→ WHAT YOU SHOULD DO
Whenever a line below holds the word "rings", count it once; report the total and nothing else.

→ Items from a data source

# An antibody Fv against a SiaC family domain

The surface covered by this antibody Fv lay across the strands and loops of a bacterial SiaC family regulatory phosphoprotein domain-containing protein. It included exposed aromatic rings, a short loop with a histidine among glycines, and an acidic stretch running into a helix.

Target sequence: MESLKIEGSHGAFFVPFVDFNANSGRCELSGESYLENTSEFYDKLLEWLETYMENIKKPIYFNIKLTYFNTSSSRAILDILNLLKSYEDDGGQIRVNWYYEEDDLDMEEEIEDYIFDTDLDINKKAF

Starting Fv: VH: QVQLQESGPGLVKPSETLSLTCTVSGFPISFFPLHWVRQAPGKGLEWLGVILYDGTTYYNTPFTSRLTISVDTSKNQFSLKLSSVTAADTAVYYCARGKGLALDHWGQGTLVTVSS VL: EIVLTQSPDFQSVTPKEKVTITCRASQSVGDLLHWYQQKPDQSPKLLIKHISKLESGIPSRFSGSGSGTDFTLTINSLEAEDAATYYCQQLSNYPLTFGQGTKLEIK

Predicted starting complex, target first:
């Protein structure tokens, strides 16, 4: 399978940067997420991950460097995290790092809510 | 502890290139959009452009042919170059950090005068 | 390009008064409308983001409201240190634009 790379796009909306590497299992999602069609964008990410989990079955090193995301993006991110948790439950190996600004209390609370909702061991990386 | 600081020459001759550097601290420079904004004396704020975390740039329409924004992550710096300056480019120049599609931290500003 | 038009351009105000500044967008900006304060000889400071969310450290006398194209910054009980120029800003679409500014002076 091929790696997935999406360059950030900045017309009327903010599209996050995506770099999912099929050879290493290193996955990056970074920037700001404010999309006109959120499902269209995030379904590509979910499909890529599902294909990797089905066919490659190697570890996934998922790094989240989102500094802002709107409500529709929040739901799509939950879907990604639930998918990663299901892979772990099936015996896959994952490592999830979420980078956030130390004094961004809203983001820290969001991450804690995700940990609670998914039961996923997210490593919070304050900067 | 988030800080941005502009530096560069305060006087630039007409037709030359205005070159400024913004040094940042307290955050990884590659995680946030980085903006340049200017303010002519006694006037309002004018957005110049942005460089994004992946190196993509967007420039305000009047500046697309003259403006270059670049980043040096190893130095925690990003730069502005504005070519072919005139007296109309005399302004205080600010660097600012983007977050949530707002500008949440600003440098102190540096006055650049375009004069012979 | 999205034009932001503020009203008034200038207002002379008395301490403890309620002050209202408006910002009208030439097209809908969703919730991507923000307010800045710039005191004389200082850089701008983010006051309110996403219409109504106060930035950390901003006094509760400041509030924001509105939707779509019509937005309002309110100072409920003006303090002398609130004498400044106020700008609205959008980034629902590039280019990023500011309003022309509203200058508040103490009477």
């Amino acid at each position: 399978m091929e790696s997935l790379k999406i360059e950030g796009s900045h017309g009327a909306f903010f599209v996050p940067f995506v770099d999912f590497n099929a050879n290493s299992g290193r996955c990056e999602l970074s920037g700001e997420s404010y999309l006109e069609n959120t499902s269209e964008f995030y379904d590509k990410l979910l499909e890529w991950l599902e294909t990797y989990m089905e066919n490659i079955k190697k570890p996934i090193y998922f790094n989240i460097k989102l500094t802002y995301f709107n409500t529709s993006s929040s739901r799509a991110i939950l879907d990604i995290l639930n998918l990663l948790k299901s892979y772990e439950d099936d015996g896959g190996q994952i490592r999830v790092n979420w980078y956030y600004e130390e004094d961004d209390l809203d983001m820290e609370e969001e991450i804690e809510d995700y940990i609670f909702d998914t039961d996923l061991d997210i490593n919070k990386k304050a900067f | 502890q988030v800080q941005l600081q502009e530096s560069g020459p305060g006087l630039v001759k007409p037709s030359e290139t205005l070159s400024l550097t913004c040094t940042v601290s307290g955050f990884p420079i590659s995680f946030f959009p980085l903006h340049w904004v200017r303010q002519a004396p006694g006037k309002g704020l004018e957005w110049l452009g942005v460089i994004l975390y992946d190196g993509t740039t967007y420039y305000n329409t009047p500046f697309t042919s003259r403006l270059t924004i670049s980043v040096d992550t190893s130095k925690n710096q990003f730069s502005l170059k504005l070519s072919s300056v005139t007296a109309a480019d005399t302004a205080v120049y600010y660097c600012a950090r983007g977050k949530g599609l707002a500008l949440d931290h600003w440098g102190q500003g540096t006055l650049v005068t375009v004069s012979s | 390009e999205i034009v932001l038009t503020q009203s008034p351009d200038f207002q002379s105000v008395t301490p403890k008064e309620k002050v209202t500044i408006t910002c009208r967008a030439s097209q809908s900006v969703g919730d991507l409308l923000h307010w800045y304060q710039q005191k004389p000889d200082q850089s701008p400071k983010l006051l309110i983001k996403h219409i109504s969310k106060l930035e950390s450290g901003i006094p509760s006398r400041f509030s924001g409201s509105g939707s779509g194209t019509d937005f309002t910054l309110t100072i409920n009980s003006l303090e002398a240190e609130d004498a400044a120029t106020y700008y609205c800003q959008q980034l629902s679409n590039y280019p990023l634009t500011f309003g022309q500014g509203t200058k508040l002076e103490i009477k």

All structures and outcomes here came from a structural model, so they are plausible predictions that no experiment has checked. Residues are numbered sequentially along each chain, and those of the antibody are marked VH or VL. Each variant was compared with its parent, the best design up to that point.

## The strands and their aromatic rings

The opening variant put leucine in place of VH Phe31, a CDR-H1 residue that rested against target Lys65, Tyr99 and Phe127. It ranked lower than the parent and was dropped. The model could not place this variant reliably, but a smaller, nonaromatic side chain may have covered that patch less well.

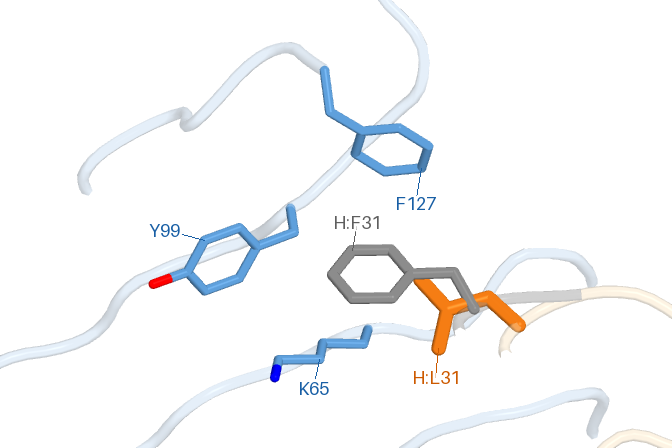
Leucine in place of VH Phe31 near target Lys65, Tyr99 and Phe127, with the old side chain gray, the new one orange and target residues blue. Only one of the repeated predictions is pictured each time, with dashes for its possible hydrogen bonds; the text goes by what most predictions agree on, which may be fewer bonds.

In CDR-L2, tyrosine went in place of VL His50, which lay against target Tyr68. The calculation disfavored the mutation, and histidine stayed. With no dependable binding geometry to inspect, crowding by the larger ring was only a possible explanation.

→ ANSWER SECTION
2